▸ Description of the task
Every entry has to be restated word for word.

(Items from a dataset)
────

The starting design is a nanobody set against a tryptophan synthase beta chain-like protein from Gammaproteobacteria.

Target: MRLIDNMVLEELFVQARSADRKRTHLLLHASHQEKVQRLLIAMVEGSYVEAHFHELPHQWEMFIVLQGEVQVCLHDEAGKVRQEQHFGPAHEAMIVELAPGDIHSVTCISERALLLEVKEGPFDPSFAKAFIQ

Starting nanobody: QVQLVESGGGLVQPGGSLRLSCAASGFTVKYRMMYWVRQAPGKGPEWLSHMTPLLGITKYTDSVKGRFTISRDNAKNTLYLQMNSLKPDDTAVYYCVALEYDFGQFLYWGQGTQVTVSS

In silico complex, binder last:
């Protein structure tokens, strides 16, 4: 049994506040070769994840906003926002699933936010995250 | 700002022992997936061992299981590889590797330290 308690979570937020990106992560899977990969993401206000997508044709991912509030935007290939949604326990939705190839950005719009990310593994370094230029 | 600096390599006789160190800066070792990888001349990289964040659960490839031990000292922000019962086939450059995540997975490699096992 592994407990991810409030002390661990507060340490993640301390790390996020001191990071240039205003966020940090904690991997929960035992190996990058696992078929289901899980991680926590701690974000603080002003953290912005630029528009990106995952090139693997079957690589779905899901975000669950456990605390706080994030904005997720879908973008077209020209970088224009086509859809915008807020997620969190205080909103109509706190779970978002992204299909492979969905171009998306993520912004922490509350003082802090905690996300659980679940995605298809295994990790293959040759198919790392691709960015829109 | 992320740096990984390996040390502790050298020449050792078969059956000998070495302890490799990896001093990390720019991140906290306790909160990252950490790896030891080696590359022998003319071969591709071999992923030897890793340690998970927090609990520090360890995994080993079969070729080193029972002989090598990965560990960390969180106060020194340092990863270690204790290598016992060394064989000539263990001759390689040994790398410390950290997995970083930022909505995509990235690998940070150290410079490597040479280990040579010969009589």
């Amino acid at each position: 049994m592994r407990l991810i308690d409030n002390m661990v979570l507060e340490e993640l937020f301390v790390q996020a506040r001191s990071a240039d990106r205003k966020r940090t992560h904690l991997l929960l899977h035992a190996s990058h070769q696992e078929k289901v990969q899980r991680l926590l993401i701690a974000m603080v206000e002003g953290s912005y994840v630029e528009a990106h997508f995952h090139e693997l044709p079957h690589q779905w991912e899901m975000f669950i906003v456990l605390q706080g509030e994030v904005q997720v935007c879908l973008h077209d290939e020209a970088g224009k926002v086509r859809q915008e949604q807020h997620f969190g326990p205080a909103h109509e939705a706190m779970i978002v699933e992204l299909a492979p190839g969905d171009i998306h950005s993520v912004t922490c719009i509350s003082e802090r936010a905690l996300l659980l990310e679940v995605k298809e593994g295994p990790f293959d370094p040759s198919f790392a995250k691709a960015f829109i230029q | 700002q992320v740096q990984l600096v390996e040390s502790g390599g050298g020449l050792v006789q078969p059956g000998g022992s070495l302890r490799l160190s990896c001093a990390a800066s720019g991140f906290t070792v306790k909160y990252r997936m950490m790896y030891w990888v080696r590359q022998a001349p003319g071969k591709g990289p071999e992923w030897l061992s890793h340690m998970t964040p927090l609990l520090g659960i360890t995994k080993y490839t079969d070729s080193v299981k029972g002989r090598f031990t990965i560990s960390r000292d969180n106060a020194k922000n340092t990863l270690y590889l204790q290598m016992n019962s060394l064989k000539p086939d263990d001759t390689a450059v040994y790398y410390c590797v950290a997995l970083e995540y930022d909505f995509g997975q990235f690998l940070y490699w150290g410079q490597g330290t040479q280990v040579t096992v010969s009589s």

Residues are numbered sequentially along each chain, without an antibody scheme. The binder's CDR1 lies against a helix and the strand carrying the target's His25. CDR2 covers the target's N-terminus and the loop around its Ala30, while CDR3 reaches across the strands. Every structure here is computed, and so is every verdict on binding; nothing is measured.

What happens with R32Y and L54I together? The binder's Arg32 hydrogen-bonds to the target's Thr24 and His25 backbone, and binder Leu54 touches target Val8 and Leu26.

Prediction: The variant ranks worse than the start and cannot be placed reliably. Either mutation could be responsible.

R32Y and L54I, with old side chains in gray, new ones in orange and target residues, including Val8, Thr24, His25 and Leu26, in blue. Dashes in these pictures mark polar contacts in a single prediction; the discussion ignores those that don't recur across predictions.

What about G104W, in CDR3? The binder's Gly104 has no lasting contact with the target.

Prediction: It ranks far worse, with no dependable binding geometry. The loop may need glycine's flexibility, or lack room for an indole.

────

▸ Answer box
The starting design is a nanobody set against a tryptophan synthase beta chain-like protein from Gammaproteobacteria.

Target: MRLIDNMVLEELFVQARSADRKRTHLLLHASHQEKVQRLLIAMVEGSYVEAHFHELPHQWEMFIVLQGEVQVCLHDEAGKVRQEQHFGPAHEAMIVELAPGDIHSVTCISERALLLEVKEGPFDPSFAKAFIQ

Starting nanobody: QVQLVESGGGLVQPGGSLRLSCAASGFTVKYRMMYWVRQAPGKGPEWLSHMTPLLGITKYTDSVKGRFTISRDNAKNTLYLQMNSLKPDDTAVYYCVALEYDFGQFLYWGQGTQVTVSS

In silico complex, binder last:
């Protein structure tokens, strides 16, 4: 049994506040070769994840906003926002699933936010995250 | 700002022992997936061992299981590889590797330290 308690979570937020990106992560899977990969993401206000997508044709991912509030935007290939949604326990939705190839950005719009990310593994370094230029 | 600096390599006789160190800066070792990888001349990289964040659960490839031990000292922000019962086939450059995540997975490699096992 592994407990991810409030002390661990507060340490993640301390790390996020001191990071240039205003966020940090904690991997929960035992190996990058696992078929289901899980991680926590701690974000603080002003953290912005630029528009990106995952090139693997079957690589779905899901975000669950456990605390706080994030904005997720879908973008077209020209970088224009086509859809915008807020997620969190205080909103109509706190779970978002992204299909492979969905171009998306993520912004922490509350003082802090905690996300659980679940995605298809295994990790293959040759198919790392691709960015829109 | 992320740096990984390996040390502790050298020449050792078969059956000998070495302890490799990896001093990390720019991140906290306790909160990252950490790896030891080696590359022998003319071969591709071999992923030897890793340690998970927090609990520090360890995994080993079969070729080193029972002989090598990965560990960390969180106060020194340092990863270690204790290598016992060394064989000539263990001759390689040994790398410390950290997995970083930022909505995509990235690998940070150290410079490597040479280990040579010969009589």
């Amino acid at each position: 049994m592994r407990l991810i308690d409030n002390m661990v979570l507060e340490e993640l937020f301390v790390q996020a506040r001191s990071a240039d990106r205003k966020r940090t992560h904690l991997l929960l899977h035992a190996s990058h070769q696992e078929k289901v990969q899980r991680l926590l993401i701690a974000m603080v206000e002003g953290s912005y994840v630029e528009a990106h997508f995952h090139e693997l044709p079957h690589q779905w991912e899901m975000f669950i906003v456990l605390q706080g509030e994030v904005q997720v935007c879908l973008h077209d290939e020209a970088g224009k926002v086509r859809q915008e949604q807020h997620f969190g326990p205080a909103h109509e939705a706190m779970i978002v699933e992204l299909a492979p190839g969905d171009i998306h950005s993520v912004t922490c719009i509350s003082e802090r936010a905690l996300l659980l990310e679940v995605k298809e593994g295994p990790f293959d370094p040759s198919f790392a995250k691709a960015f829109i230029q | 700002q992320v740096q990984l600096v390996e040390s502790g390599g050298g020449l050792v006789q078969p059956g000998g022992s070495l302890r490799l160190s990896c001093a990390a800066s720019g991140f906290t070792v306790k909160y990252r997936m950490m790896y030891w990888v080696r590359q022998a001349p003319g071969k591709g990289p071999e992923w030897l061992s890793h340690m998970t964040p927090l609990l520090g659960i360890t995994k080993y490839t079969d070729s080193v299981k029972g002989r090598f031990t990965i560990s960390r000292d969180n106060a020194k922000n340092t990863l270690y590889l204790q290598m016992n019962s060394l064989k000539p086939d263990d001759t390689a450059v040994y790398y410390c590797v950290a997995l970083e995540y930022d909505f995509g997975q990235f690998l940070y490699w150290g410079q490597g330290t040479q280990v040579t096992v010969s009589s």

Residues are numbered sequentially along each chain, without an antibody scheme. The binder's CDR1 lies against a helix and the strand carrying the target's His25. CDR2 covers the target's N-terminus and the loop around its Ala30, while CDR3 reaches across the strands. Every structure here is computed, and so is every verdict on binding; nothing is measured.

What happens with R32Y and L54I together? The binder's Arg32 hydrogen-bonds to the target's Thr24 and His25 backbone, and binder Leu54 touches target Val8 and Leu26.

Prediction: The variant ranks worse than the start and cannot be placed reliably. Either mutation could be responsible.

R32Y and L54I, with old side chains in gray, new ones in orange and target residues, including Val8, Thr24, His25 and Leu26, in blue. Dashes in these pictures mark polar contacts in a single prediction; the discussion ignores those that don't recur across predictions.

What about G104W, in CDR3? The binder's Gly104 has no lasting contact with the target.

Prediction: It ranks far worse, with no dependable binding geometry. The loop may need glycine's flexibility, or lack room for an indole.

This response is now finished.